- Brief
Locate each line with the string "next" in the listing below and copy it.
___ Data excerpts
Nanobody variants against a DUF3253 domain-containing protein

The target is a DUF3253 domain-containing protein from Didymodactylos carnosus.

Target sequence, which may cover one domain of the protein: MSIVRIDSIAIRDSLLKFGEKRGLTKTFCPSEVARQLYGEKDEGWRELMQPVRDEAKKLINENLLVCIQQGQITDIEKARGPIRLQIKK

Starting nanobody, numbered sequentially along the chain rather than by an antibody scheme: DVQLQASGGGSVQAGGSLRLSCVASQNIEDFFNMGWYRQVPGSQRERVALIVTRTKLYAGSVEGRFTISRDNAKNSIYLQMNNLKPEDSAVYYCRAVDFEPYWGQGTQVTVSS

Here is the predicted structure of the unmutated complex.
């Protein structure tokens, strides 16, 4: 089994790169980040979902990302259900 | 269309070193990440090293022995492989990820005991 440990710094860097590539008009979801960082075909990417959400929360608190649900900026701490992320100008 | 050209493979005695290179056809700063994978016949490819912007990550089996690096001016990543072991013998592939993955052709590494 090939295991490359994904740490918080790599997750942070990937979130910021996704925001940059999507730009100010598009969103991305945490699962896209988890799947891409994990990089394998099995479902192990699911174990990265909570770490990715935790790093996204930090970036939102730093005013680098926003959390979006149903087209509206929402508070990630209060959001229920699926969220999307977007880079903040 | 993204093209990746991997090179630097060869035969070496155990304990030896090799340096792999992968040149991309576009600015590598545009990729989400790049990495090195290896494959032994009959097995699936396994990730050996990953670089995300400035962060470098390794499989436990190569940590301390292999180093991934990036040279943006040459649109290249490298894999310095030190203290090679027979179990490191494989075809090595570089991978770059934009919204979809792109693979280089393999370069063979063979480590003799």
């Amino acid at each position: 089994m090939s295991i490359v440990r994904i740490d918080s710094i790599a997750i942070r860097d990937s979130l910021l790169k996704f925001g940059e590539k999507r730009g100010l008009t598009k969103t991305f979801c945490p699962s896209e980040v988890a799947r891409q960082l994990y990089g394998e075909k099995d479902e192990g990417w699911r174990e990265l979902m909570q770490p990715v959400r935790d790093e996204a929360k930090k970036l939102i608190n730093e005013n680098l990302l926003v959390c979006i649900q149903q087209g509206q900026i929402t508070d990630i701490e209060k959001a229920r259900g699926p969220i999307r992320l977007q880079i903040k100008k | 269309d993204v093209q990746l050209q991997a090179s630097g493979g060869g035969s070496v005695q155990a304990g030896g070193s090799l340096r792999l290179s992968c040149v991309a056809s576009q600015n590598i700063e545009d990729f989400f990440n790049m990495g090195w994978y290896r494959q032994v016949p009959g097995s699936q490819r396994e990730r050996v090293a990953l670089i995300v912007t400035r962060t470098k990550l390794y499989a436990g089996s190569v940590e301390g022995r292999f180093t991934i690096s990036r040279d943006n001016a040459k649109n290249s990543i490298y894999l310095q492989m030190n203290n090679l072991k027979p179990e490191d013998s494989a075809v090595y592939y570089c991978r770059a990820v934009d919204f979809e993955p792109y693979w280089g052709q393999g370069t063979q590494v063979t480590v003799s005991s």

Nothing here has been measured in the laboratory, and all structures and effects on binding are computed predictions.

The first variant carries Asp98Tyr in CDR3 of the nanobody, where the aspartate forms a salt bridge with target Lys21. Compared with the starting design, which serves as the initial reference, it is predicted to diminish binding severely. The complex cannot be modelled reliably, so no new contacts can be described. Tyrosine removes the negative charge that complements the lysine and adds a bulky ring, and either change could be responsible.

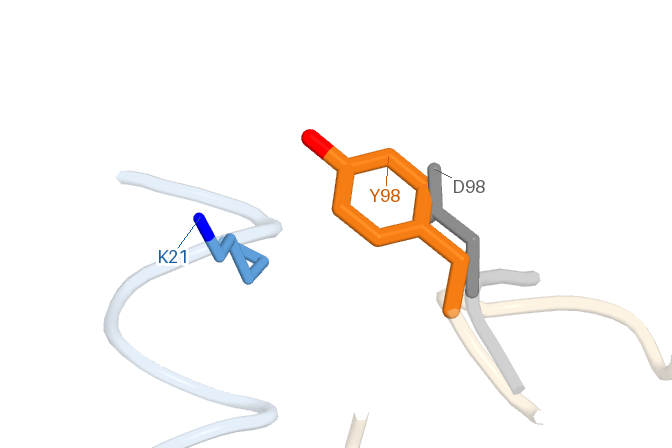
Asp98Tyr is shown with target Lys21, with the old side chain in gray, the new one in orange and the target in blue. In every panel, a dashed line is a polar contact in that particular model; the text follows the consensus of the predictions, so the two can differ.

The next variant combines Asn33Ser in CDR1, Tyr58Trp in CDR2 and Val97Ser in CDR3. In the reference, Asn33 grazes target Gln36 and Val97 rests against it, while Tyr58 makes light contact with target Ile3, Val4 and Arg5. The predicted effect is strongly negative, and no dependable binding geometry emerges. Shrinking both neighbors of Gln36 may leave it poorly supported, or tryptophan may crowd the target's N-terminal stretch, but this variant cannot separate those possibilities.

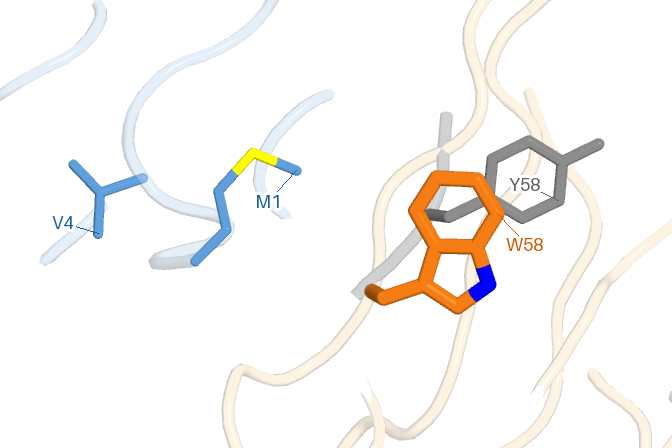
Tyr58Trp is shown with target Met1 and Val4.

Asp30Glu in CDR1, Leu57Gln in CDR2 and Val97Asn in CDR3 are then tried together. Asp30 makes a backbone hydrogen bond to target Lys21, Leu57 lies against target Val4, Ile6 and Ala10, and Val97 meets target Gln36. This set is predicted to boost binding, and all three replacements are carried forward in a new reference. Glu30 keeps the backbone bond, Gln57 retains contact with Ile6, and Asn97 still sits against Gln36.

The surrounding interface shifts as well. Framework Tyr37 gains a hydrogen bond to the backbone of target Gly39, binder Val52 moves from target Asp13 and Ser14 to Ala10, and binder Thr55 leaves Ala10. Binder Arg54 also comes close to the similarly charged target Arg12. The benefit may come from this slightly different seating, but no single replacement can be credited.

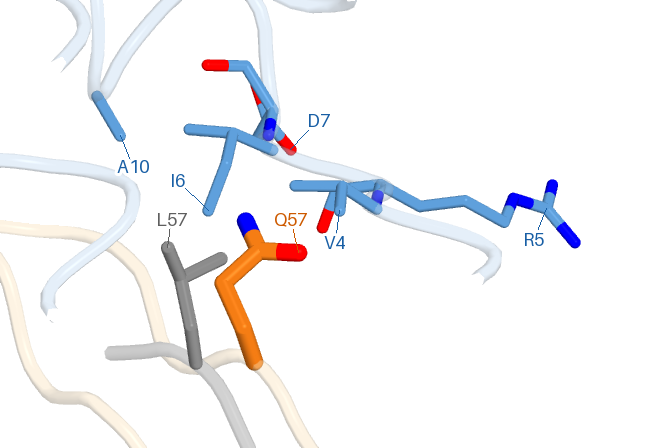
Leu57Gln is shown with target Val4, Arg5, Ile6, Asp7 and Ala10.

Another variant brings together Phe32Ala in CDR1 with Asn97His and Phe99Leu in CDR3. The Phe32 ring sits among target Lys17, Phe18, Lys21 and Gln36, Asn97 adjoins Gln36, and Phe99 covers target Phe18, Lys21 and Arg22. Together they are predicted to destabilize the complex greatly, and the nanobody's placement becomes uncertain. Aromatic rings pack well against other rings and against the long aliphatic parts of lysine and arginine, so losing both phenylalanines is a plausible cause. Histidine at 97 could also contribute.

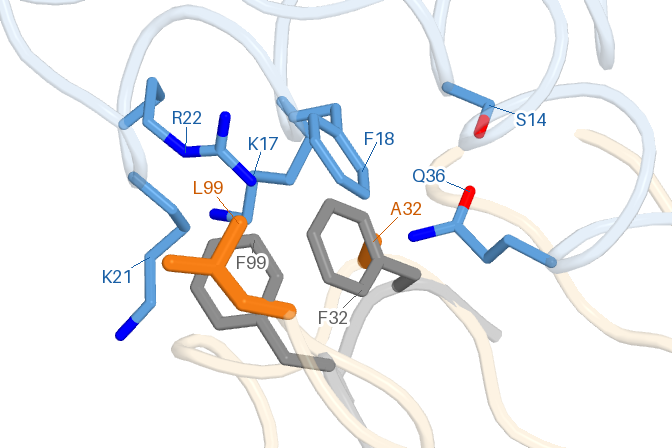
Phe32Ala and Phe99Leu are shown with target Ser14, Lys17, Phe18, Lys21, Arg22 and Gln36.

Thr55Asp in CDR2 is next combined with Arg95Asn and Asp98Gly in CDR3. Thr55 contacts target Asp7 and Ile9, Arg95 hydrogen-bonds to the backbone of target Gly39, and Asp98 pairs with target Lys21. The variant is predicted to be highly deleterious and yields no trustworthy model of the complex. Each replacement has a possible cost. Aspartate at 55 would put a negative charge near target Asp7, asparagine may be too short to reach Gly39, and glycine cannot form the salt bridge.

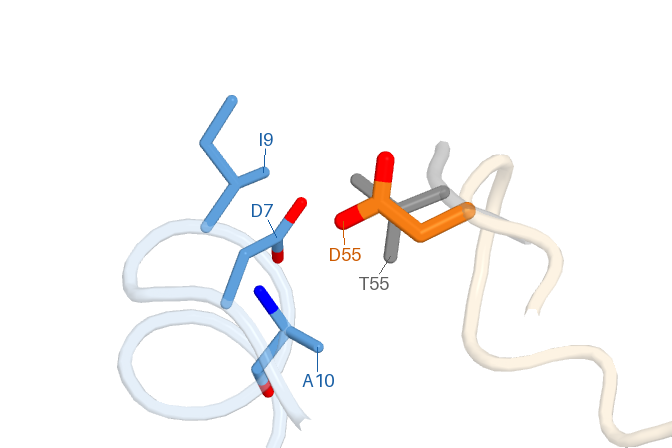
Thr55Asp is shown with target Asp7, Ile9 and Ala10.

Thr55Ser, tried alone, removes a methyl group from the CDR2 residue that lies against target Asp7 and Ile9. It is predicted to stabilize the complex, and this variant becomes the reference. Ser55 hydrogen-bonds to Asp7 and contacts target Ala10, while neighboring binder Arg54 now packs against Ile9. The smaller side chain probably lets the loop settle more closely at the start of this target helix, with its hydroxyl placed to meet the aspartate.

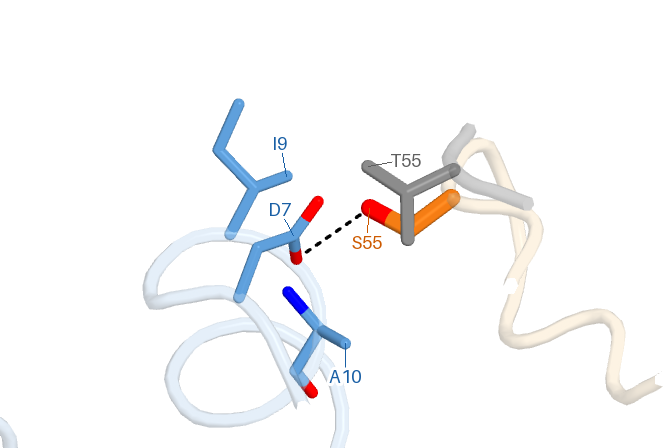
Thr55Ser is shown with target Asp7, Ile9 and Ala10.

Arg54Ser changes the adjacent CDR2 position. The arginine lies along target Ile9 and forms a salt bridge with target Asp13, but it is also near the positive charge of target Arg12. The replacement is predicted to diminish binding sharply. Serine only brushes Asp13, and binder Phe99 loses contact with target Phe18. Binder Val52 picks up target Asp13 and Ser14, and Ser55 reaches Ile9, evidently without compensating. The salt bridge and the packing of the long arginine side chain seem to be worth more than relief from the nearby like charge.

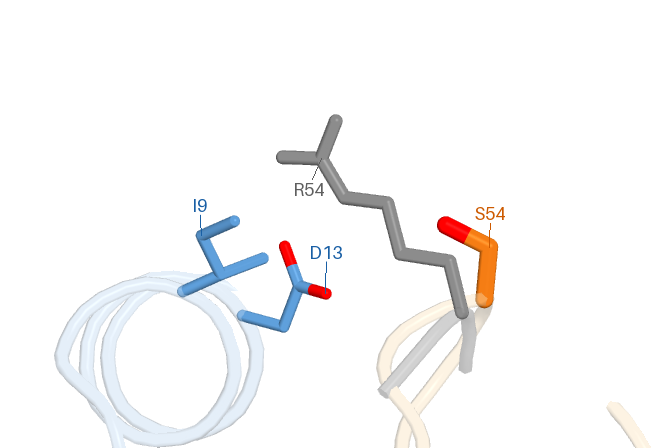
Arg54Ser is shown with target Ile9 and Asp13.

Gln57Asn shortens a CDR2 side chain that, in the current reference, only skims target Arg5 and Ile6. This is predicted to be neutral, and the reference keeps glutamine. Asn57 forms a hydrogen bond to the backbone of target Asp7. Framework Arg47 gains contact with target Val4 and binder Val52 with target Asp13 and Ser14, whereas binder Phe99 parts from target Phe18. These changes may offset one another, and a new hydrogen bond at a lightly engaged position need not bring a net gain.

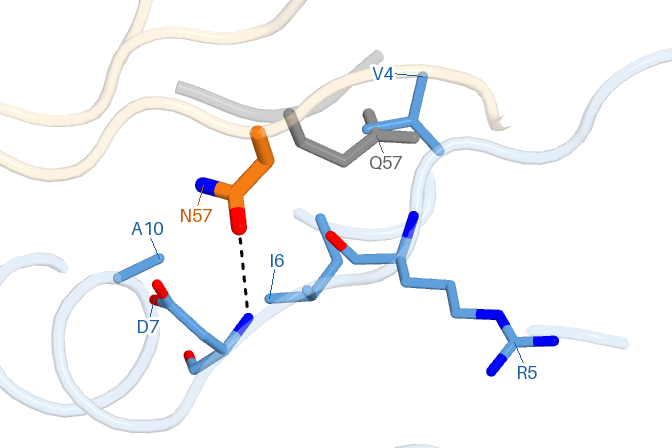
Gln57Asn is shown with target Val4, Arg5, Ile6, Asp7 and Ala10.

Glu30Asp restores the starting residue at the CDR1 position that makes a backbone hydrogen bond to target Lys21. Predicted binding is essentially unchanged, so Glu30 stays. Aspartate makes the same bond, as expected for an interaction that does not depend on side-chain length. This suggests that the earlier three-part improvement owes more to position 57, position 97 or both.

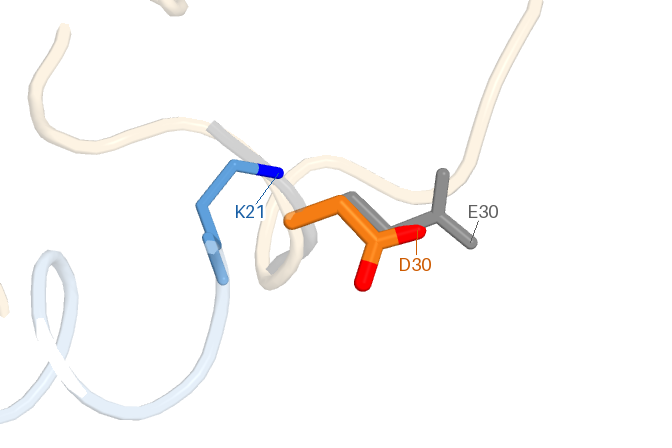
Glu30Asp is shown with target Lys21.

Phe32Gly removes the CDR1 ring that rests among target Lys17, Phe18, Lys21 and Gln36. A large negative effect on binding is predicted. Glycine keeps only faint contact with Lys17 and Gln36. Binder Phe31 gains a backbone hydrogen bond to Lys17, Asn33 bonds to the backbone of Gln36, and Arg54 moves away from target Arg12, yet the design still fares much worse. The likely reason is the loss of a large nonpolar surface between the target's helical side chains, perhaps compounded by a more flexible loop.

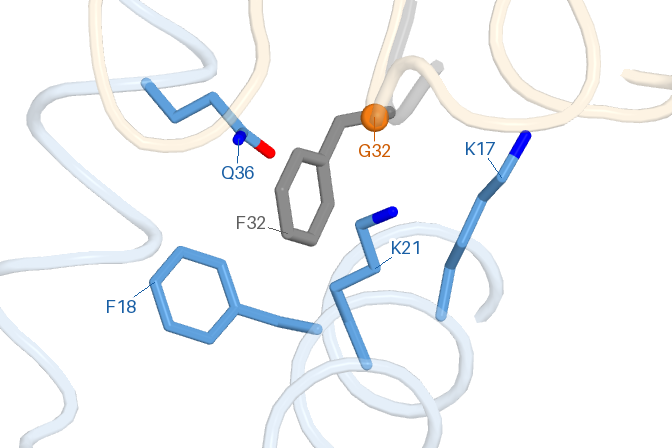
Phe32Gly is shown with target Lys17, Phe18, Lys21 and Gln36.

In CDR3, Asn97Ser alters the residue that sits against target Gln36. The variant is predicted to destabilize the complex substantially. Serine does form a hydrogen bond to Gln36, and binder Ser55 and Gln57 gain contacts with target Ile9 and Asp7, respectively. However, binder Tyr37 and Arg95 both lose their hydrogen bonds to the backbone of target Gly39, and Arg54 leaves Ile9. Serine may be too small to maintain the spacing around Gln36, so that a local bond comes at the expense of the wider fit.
______
- Output for this task
The next variant combines Asn33Ser in CDR1, Tyr58Trp in CDR2 and Val97Ser in CDR3. In the reference, Asn33 grazes target Gln36 and Val97 rests against it, while Tyr58 makes light contact with target Ile3, Val4 and Arg5. The predicted effect is strongly negative, and no dependable binding geometry emerges. Shrinking both neighbors of Gln36 may leave it poorly supported, or tryptophan may crowd the target's N-terminal stretch, but this variant cannot separate those possibilities.
Thr55Asp in CDR2 is next combined with Arg95Asn and Asp98Gly in CDR3. Thr55 contacts target Asp7 and Ile9, Arg95 hydrogen-bonds to the backbone of target Gly39, and Asp98 pairs with target Lys21. The variant is predicted to be highly deleterious and yields no trustworthy model of the complex. Each replacement has a possible cost. Aspartate at 55 would put a negative charge near target Asp7, asparagine may be too short to reach Gly39, and glycine cannot form the salt bridge.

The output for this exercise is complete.